In fact, along with January temperature and share of the population with college degrees, an abundance of small, independent firms is one of the best predictors of urban growth, a fact that raises questions about the occasional local development strategy of chasing large employers with generous tax breaks. (Emphasis mine)

Since this is a policy brief, it would have been incomplete without a few policy recommendations. First on their list: lawmakers, stop with the smoke-stack chasing, they say. Those big boys “may provide an immediate headline associated with new jobs,” but for sustained job growth you do better with small business startups.

Another policy recommendation: instead of doing things that government isn’t good at (like playing venture capitalist), policy makers should focus on “quality of life policies that can attract smart, entrepreneurial people” and then, once they arrive, get out of their way.

The Real Voice of Small Business … No, Really

The National Federation of Independent Business (NFIB) came out with a rather bizarre piece of research this month in answer to the question, “Does the NFIB’s research reasonably represent the majority of small business owners?” (The paper can be downloaded with this link.)

In order to answer that question, they performed parallel surveys of their members and a group of business owners discovered by way of DUNS numbers. They found that the responses of the two groups were very close, except that, on occasion, the DUNS group was a bit more conservative. Thus, they concluded, their surveys were a valid voice of U.S. small businesses.

The only problem with that is that small businesses with DUNS numbers are not typical of the majority of U.S. small businesses either. Most microbusinesses, for example, don’t have DUNS numbers. So, given the nature of the DUNS number business population, this research hasn’t really proved anything — or at least, not to anyone who was inclined to ask the question to begin with.

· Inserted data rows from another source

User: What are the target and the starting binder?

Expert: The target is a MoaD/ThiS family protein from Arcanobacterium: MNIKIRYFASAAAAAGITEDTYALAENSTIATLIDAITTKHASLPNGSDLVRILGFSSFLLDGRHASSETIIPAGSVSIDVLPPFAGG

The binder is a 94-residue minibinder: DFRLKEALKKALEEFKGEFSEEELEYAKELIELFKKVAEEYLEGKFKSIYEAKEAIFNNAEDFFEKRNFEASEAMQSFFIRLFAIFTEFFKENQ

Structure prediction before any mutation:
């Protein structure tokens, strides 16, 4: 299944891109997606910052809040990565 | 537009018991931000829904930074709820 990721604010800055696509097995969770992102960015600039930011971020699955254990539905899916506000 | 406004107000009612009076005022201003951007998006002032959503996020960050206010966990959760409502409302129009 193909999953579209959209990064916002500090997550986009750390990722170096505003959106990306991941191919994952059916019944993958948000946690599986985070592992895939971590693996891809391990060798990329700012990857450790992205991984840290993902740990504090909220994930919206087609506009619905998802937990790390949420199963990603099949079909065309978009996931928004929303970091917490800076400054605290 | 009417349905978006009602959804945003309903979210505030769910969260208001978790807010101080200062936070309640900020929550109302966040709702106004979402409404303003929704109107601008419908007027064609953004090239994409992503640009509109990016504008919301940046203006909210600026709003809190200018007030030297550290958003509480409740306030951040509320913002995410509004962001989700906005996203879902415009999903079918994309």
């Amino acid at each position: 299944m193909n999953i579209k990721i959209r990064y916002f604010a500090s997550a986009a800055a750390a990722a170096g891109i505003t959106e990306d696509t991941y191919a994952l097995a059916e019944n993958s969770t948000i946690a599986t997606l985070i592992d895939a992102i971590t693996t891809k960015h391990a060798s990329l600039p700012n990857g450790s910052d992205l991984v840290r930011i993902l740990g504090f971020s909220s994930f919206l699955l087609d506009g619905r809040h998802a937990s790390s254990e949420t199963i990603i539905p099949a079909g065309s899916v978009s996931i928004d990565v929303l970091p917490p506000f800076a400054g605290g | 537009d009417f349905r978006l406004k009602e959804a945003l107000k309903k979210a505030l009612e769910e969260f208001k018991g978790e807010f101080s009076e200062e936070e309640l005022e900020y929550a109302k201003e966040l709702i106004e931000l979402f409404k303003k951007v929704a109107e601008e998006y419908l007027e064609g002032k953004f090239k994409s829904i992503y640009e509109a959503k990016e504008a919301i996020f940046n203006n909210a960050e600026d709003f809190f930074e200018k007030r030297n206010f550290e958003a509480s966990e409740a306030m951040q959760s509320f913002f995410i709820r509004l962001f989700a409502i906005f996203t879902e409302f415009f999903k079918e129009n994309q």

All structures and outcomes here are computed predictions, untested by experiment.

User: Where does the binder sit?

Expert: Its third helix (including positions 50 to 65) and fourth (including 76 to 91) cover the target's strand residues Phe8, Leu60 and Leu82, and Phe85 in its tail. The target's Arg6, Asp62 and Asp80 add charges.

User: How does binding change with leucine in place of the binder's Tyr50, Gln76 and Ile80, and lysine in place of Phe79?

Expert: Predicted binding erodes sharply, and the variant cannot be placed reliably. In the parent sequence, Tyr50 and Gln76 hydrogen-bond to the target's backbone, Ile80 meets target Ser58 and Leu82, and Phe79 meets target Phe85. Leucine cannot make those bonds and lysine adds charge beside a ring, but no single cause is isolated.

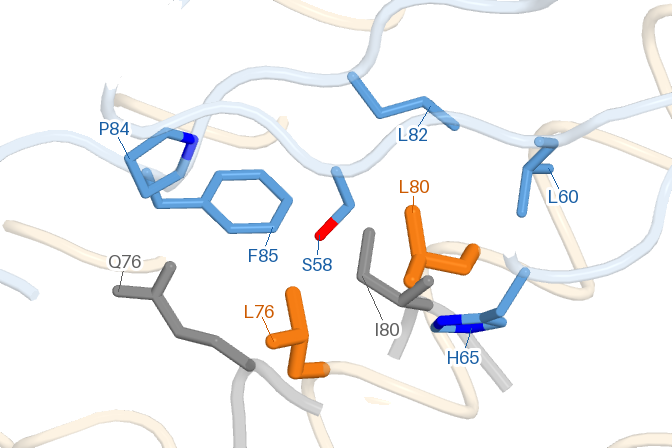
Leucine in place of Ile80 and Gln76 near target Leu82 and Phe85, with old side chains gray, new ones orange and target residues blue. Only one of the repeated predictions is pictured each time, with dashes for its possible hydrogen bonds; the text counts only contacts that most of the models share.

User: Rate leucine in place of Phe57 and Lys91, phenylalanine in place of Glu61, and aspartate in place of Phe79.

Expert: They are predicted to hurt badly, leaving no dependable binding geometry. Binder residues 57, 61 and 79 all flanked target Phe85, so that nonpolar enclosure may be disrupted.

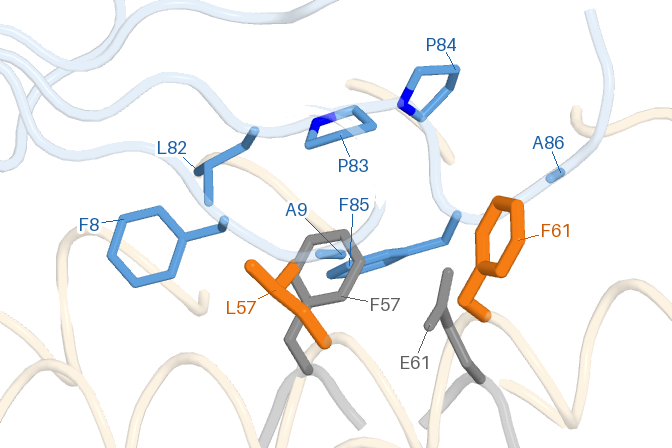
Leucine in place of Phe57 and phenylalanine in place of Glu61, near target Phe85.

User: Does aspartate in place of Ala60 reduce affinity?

Speaking personally, I don’t really know why the NFIB would care one way or another. They do good, clean small business research, and if their samples tend to better reflect the larger small businesses that would be called medium-sized businesses anywhere else in the world, that’s not a bad thing. Somebody needs to do research on them; they are seriously outnumbered by microbusinesses but they serve an important purpose for the economy, as important in their way as those feisty startups that everybody loves this week.

Microloan Under The Microscope

During the first half of last year, domestic microfinance outfits found themselves at the center of quite a bit of warm and fuzzy attention as one of only a handful of financial services providers still providing loans to small businesses.

In fact, there were some small business owners who would otherwise not have considered for a microloan (being outside their normal target market), who concluded after an experience with a microfinance organization that the typical combination of financing plus technical assistance was the best thing since sliced bread.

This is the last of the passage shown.